Le 18 novembre 2025, les autorités polonaises ont officiellement relevé le niveau de vigilance en appliquant une alerte de niveau 3 sur une partie du réseau ferroviaire. Cette mesure, inscrite dans le cadre légal de la lutte antiterroriste, intervient alors que Varsovie confirme une série d’actions de sabotage attribuées à des agents opérant pour le renseignement russe. Dans un contexte où la Pologne occupe un rôle central dans les flux militaires et logistiques européens, cette élévation du niveau d’alerte prend une dimension stratégique.

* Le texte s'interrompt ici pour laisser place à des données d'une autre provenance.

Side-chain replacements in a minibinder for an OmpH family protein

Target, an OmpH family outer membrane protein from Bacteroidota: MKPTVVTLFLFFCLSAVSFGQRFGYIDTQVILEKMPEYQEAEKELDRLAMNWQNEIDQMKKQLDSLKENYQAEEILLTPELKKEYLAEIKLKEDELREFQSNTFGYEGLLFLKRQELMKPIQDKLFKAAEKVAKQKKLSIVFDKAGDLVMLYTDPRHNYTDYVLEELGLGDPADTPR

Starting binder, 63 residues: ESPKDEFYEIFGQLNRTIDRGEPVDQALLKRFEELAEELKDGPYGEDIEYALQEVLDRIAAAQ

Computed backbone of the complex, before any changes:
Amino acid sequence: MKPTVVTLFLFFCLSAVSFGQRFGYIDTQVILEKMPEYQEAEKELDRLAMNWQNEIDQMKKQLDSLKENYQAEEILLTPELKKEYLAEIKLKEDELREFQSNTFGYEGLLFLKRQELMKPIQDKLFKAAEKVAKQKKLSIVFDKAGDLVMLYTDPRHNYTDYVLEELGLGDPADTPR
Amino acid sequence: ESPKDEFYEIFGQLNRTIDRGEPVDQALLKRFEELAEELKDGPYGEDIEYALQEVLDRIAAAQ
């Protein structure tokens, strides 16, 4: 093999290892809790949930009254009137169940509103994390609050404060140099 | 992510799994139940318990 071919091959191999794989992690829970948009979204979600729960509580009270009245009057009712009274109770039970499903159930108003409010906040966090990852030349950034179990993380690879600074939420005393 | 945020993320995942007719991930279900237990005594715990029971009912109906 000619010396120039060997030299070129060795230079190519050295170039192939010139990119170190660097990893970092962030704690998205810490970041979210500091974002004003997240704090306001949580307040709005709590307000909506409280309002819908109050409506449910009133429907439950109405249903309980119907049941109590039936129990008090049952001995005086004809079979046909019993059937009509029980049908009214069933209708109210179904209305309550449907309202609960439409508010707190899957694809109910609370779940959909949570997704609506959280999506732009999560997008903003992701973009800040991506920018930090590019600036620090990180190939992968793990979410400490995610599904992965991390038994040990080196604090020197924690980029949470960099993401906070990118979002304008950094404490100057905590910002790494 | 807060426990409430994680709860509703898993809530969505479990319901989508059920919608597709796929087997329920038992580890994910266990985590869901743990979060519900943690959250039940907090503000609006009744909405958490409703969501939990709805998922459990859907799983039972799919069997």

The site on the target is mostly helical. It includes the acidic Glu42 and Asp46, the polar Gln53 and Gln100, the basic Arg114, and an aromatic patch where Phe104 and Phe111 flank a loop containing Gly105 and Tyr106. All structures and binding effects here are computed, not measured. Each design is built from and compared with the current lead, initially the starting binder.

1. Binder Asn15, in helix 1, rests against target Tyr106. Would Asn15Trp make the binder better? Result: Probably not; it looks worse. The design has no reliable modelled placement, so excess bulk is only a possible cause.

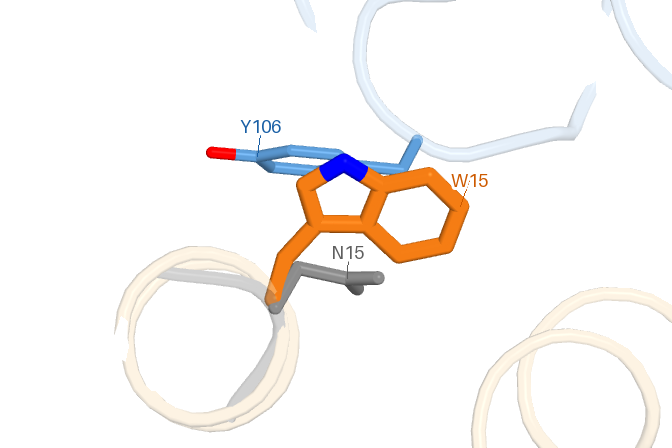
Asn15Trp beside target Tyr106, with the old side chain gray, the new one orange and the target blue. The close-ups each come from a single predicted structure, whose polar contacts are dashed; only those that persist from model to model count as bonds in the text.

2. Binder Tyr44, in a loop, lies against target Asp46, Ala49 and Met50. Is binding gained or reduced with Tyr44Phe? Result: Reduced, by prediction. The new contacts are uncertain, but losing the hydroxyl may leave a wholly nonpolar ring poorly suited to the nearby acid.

L’alerte CHARLIE-CRP, un signal fort pour sécuriser la Pologne
L’annonce du relèvement de l’alerte a été formulée par le Premier ministre Donald Tusk, qui a indiqué qu’il signerait « le règlement correspondant » selon Onet Wiadomości. Cette décision s’appuie sur une évaluation formelle du groupe de travail sur les menaces terroristes, laquelle a été transmise conjointement par l’Agence de sécurité intérieure (ABW) et le ministère de l’Intérieur, comme le rapporte Gazeta Prawna. Ces institutions ont jugé que les indices d’intention hostile étaient suffisants pour activer un niveau d’alerte rarement utilisé.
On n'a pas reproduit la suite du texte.